__AIM OF THE TASK__
Begin with the first line of the listing and quote every line through the one containing "The target is"; give only those lines.

__RECORDS SUPPLIED__
-- Opening Marker --
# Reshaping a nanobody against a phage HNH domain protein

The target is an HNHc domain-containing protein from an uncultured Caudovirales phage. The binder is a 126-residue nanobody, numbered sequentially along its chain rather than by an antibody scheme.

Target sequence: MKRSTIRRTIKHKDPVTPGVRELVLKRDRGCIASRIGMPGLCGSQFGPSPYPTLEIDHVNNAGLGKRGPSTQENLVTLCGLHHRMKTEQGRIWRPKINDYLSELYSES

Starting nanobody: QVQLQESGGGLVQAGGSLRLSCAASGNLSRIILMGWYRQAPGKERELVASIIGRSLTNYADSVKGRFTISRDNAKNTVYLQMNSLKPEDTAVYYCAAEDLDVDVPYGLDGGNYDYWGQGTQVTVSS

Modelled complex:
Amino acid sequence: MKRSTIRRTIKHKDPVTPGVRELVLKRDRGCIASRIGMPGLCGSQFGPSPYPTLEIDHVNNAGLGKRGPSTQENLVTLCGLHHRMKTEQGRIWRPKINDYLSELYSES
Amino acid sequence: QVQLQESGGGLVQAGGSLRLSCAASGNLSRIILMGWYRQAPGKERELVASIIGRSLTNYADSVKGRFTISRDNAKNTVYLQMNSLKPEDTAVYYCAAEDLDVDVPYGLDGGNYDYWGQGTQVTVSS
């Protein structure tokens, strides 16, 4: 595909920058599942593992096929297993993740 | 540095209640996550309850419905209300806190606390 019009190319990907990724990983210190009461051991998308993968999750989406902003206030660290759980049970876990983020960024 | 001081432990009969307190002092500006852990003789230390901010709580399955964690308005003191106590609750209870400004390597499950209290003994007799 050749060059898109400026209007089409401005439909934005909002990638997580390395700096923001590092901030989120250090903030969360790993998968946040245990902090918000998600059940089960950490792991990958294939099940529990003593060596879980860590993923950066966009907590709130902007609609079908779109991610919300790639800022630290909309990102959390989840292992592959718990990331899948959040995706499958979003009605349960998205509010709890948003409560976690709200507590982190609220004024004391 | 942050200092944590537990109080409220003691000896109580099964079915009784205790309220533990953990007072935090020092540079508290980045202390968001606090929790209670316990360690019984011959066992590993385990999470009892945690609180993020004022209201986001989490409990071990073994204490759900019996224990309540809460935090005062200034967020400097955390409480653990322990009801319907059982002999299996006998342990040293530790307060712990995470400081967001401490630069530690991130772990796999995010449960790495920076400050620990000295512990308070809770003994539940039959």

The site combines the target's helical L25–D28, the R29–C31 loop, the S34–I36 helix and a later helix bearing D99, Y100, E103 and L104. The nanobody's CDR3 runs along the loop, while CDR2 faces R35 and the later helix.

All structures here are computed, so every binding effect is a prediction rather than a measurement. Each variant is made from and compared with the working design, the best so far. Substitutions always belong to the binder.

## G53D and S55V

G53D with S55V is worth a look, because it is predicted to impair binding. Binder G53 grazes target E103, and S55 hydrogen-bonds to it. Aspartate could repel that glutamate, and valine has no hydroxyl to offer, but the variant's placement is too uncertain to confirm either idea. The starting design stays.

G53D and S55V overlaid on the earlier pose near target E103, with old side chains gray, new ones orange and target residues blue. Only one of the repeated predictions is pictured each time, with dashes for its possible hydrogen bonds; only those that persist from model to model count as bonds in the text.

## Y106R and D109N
-- Closing Marker --
__RESPONSE TO THIS EXERCISE__
# Reshaping a nanobody against a phage HNH domain protein

The target is an HNHc domain-containing protein from an uncultured Caudovirales phage. The binder is a 126-residue nanobody, numbered sequentially along its chain rather than by an antibody scheme.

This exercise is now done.